The couple went home, sold everything and moved into his in-laws’ trailer so Brunson could start his music career. His first record, which was pop rock, was a “disaster,” he says. His dad kept suggesting he try country, but Brunson always brushed it off, until he watched the film “Behind Enemy Lines” in 2003. Around that time, he and his wife were talking about having kids. Being in a new father frame of mind along with watching the movie and reflecting on what it might feel like for parents to lose their children to war spurred him to write his country song “We Know You’re Out There.” Brunson shopped the song to radio stations around the Denver area, and it got picked up and had airplay on a popular country music station.
“I said my dad was right,” he says. “Maybe I’m a country artist.”
With the current state of affairs in the severely muted entertainment industry, Brunson is focused on a new company he started in January with a Nashville partner.
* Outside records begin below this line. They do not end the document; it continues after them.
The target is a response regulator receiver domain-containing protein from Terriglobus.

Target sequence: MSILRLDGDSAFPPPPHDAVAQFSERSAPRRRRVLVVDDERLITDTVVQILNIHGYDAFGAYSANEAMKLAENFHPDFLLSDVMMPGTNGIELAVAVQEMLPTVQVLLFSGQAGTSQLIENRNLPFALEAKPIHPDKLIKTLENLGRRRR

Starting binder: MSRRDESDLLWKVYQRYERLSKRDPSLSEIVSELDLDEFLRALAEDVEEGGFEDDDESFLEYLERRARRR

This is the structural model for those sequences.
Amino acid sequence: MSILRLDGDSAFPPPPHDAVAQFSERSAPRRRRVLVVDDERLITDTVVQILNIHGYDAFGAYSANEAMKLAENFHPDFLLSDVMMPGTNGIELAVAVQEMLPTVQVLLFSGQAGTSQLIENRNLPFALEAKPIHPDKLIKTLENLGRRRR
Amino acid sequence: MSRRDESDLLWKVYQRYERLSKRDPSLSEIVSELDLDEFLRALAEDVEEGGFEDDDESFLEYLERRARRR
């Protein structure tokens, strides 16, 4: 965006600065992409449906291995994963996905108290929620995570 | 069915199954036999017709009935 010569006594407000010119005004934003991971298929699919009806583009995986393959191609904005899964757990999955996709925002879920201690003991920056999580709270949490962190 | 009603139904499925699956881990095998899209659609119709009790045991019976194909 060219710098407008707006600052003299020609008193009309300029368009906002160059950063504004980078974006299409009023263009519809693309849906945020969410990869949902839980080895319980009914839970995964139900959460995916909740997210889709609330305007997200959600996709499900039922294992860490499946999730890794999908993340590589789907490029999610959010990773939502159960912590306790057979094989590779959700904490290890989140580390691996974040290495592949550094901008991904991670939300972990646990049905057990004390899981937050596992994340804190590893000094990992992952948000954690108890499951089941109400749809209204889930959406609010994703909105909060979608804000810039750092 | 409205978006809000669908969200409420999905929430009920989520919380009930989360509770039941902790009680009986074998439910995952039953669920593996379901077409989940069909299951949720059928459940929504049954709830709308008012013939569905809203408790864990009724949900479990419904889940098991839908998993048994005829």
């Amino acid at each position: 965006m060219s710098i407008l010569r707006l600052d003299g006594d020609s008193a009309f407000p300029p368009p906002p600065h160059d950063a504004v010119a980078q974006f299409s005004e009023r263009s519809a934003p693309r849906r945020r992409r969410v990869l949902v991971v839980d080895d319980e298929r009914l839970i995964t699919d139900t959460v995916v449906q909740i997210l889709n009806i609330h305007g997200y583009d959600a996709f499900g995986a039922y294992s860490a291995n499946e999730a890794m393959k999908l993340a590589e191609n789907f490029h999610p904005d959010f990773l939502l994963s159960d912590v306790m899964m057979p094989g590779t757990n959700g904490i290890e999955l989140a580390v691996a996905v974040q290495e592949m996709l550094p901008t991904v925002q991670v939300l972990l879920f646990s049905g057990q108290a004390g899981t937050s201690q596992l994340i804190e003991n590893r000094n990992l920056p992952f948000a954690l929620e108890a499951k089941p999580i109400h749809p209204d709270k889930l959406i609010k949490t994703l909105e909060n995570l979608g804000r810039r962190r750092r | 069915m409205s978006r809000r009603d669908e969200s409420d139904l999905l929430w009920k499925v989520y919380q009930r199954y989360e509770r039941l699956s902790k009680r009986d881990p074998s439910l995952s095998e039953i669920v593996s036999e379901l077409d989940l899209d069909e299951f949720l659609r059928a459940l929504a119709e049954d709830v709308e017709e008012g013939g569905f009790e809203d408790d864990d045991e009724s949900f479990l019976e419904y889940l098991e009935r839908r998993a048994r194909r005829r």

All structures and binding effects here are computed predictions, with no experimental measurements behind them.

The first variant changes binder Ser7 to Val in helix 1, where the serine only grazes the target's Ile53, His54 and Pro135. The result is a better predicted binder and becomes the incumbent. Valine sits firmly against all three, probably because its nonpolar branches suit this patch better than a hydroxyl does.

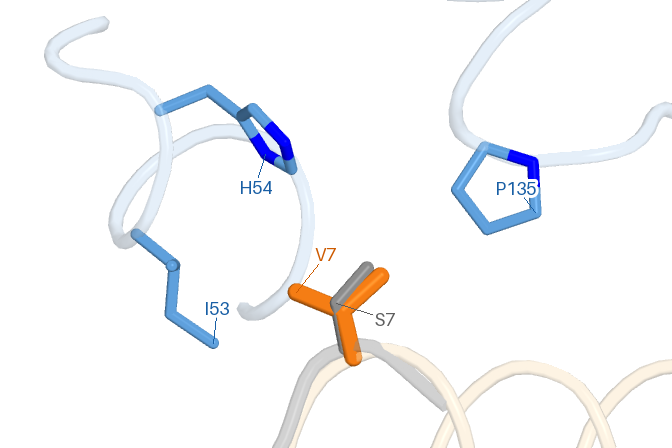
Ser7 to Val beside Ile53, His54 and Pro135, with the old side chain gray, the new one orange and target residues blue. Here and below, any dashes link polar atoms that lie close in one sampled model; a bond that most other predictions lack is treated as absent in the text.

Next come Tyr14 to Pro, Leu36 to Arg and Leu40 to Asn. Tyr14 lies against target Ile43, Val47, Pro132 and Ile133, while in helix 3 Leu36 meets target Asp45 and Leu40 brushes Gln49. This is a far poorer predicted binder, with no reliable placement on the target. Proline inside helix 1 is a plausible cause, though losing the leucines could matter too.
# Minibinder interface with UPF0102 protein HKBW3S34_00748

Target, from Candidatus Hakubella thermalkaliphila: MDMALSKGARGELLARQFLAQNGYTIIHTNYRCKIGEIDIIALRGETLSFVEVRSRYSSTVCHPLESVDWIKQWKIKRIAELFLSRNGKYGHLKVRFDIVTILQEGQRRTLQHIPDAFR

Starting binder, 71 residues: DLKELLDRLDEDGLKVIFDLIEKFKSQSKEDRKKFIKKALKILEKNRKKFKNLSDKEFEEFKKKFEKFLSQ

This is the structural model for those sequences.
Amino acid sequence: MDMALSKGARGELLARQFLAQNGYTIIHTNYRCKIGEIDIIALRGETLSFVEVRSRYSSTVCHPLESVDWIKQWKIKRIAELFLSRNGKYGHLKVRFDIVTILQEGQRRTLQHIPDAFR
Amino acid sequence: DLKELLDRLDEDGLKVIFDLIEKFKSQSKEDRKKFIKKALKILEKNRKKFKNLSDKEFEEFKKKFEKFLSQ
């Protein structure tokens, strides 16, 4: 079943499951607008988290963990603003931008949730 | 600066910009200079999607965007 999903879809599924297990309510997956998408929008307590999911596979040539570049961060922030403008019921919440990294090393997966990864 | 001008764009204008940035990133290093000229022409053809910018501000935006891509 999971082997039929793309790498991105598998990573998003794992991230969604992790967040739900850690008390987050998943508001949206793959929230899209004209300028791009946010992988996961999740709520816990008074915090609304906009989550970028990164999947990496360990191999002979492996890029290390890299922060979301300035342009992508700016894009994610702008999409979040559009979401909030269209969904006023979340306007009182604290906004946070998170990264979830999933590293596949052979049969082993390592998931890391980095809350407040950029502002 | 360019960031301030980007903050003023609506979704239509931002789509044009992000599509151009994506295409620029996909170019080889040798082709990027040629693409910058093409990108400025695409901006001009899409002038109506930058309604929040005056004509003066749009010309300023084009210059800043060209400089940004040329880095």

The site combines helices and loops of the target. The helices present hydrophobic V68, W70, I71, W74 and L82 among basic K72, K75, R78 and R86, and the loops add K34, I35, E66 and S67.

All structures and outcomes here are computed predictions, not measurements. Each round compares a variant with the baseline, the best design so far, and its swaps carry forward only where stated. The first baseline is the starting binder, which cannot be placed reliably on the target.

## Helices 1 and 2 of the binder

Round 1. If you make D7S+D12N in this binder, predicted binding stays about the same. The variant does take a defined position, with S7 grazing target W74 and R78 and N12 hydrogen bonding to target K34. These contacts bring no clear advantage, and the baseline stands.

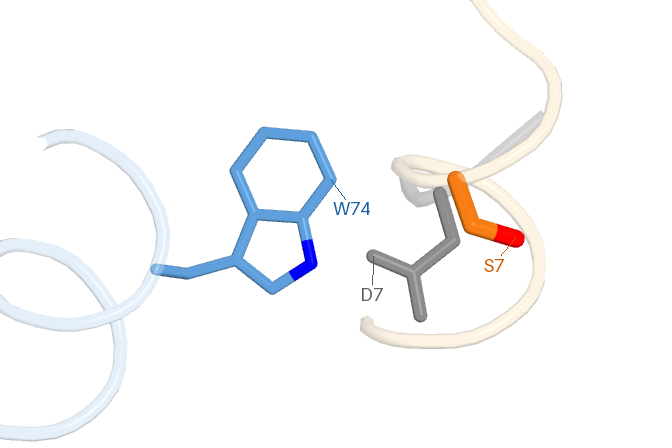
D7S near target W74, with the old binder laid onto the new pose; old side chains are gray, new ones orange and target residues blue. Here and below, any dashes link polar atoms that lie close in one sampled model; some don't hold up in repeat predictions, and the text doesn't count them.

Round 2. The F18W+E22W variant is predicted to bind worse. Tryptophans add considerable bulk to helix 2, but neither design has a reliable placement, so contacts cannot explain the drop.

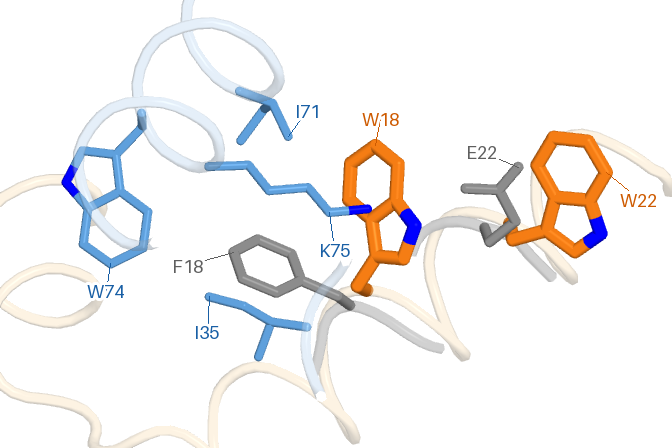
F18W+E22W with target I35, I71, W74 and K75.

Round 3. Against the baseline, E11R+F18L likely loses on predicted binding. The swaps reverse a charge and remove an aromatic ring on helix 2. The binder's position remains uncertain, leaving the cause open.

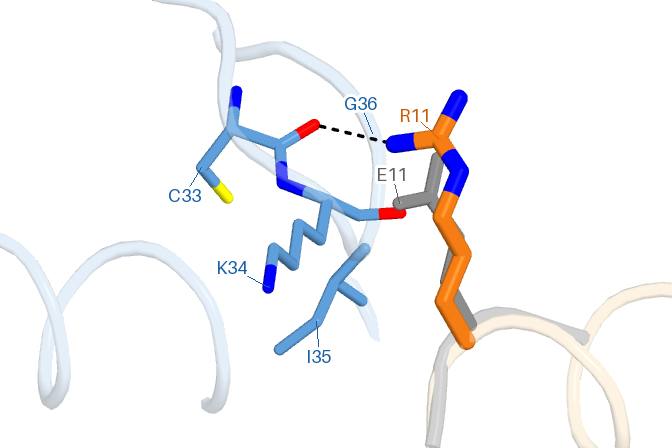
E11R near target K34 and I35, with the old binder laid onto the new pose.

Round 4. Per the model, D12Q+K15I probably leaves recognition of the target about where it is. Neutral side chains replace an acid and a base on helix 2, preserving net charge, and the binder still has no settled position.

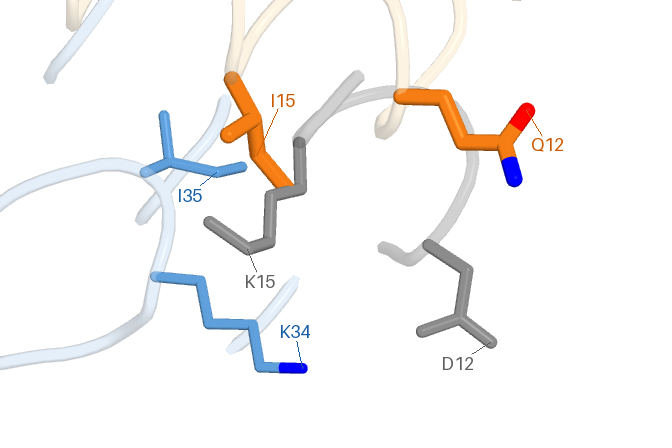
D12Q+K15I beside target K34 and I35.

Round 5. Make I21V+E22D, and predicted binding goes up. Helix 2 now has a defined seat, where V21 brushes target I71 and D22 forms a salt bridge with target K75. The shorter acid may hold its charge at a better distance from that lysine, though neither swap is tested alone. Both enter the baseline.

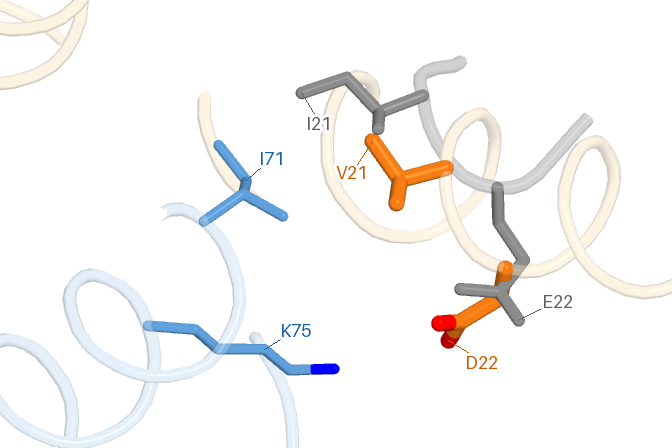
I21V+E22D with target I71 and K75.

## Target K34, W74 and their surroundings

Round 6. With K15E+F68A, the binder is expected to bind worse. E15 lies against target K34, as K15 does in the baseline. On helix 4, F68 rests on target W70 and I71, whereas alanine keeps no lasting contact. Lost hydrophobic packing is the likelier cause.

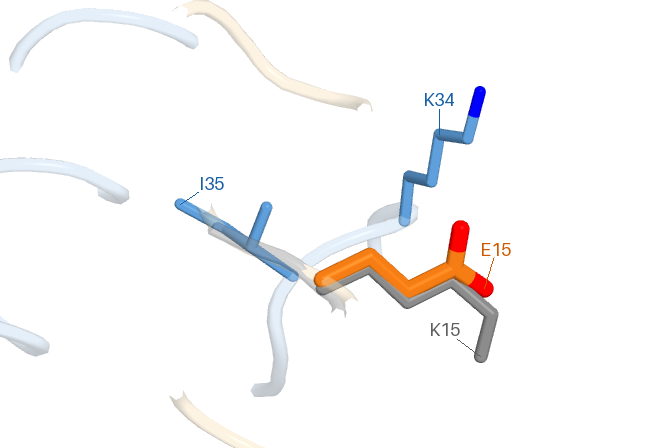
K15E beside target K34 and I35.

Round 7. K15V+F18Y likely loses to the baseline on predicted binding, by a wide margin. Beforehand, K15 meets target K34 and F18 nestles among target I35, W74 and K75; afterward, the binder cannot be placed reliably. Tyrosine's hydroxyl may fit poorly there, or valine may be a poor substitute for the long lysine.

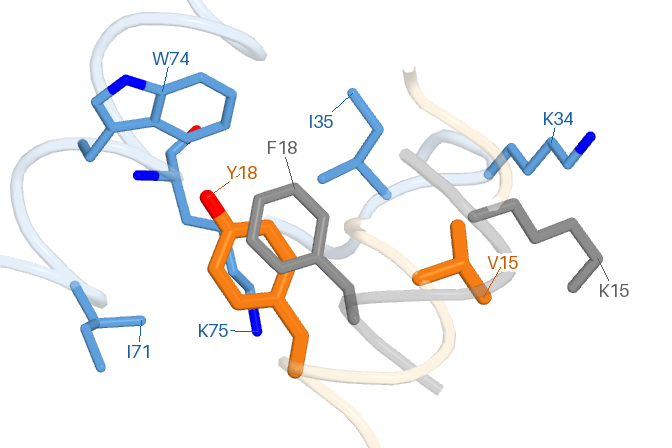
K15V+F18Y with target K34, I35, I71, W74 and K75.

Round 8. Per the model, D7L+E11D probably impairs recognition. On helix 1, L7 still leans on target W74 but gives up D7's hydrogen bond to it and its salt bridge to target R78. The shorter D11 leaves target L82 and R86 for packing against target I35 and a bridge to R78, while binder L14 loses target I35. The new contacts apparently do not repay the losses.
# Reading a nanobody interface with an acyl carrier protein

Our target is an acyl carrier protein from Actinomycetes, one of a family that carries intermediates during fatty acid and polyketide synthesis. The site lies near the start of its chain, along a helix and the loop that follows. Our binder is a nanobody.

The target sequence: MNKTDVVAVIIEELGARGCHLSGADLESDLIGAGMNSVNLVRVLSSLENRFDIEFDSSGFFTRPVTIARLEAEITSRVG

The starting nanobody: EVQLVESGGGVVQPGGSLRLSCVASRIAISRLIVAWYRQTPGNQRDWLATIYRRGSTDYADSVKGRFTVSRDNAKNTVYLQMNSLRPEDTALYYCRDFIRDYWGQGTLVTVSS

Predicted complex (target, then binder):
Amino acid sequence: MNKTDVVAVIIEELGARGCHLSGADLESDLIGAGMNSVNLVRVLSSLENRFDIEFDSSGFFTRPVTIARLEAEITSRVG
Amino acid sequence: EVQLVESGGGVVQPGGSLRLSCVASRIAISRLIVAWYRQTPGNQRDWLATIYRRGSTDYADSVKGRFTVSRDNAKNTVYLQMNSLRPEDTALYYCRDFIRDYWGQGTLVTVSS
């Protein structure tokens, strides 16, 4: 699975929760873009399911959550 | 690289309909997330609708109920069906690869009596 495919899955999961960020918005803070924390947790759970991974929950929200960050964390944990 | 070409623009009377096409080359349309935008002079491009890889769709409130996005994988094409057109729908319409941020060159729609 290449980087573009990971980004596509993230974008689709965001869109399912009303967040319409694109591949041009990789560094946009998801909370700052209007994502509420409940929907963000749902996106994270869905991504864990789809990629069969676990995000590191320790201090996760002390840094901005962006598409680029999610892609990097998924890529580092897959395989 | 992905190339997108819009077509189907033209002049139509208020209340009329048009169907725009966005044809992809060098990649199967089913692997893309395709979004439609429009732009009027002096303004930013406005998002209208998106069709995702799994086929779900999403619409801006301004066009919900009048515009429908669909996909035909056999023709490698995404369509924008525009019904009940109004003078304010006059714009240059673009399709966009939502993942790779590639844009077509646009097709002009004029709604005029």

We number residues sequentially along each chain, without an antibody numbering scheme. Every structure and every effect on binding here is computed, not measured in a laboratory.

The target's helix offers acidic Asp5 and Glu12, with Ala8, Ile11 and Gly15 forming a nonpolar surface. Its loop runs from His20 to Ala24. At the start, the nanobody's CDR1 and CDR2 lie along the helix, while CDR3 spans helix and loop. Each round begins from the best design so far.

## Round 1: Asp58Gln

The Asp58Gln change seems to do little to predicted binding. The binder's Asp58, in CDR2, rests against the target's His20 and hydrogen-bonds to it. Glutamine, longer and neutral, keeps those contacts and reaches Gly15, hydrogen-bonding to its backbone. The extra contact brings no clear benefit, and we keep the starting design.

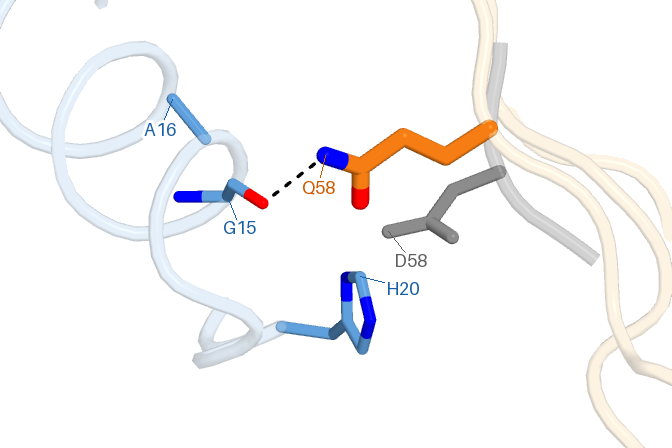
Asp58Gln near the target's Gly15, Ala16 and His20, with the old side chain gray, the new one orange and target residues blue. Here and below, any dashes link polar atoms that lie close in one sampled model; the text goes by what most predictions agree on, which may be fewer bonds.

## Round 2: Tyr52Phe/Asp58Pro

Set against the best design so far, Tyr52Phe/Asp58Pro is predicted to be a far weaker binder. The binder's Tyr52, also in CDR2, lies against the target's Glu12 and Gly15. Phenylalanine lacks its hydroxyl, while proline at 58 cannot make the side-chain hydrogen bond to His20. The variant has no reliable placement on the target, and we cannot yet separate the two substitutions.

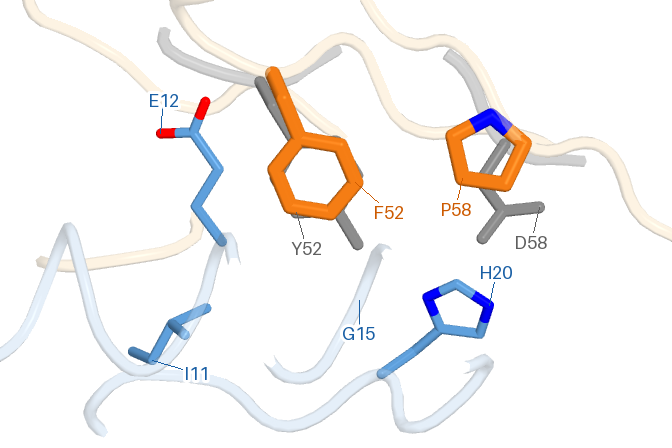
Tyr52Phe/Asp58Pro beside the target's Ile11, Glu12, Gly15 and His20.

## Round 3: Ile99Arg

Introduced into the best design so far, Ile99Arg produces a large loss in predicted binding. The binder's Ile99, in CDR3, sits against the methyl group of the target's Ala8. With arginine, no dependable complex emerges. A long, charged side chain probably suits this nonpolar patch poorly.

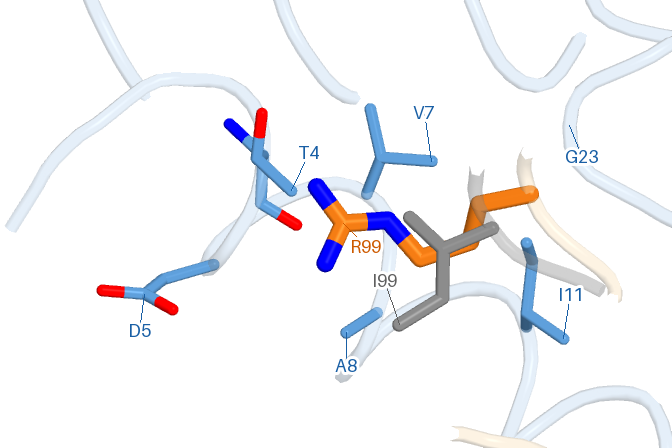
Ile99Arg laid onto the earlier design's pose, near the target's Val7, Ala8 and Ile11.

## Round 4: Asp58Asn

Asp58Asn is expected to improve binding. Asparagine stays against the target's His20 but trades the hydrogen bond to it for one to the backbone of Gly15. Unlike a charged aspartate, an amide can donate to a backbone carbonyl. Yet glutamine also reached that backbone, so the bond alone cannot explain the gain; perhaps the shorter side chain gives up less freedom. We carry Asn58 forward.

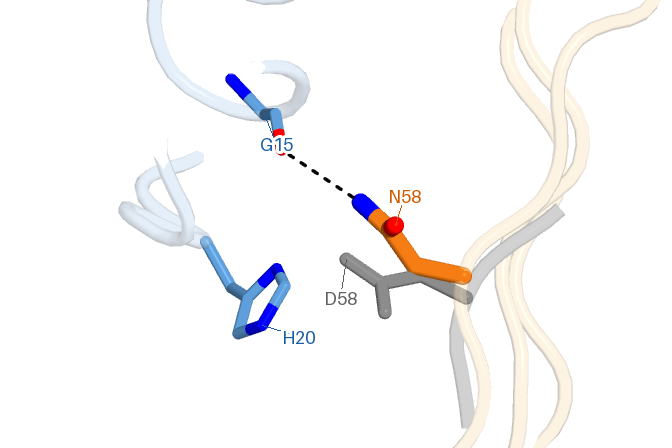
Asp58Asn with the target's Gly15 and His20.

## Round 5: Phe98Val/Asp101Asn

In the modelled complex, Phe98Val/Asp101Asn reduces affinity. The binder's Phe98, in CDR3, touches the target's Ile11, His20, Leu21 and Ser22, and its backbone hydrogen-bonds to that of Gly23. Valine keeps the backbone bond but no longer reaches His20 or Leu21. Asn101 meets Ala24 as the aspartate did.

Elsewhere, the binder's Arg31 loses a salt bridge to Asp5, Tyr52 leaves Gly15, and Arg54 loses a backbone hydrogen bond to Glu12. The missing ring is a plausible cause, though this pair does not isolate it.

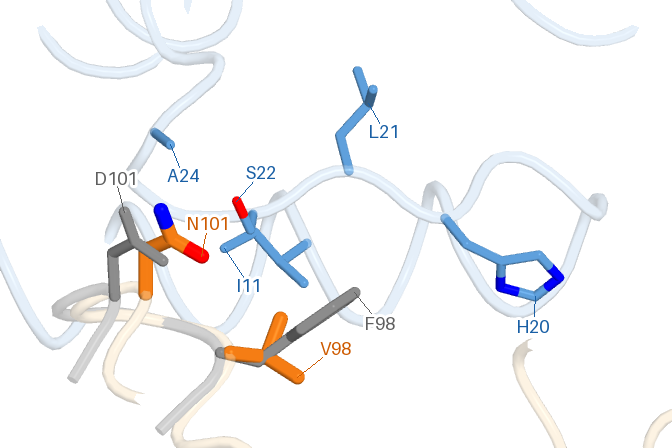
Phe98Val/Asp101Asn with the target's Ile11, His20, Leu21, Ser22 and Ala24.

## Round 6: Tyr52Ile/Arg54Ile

Nashville Artist Development University is intended to help new artists skip the trial and error and often painful phase of launching a music career.
He’s hopeful the industry comes back in a bigger way soon, though he suspects it’ll take six months to two years. In the meantime, he’s grateful for the chance to perform again.
“When you go in front of an audience, you risk looking like a fool and messing up,” he says about his love for performing. “That’s why most people are terrified to do it. I love the feeling of being alive because of that risk. I don’t have to work on my singing much anymore. I spend most of my time developing the skill set of reading the audience.”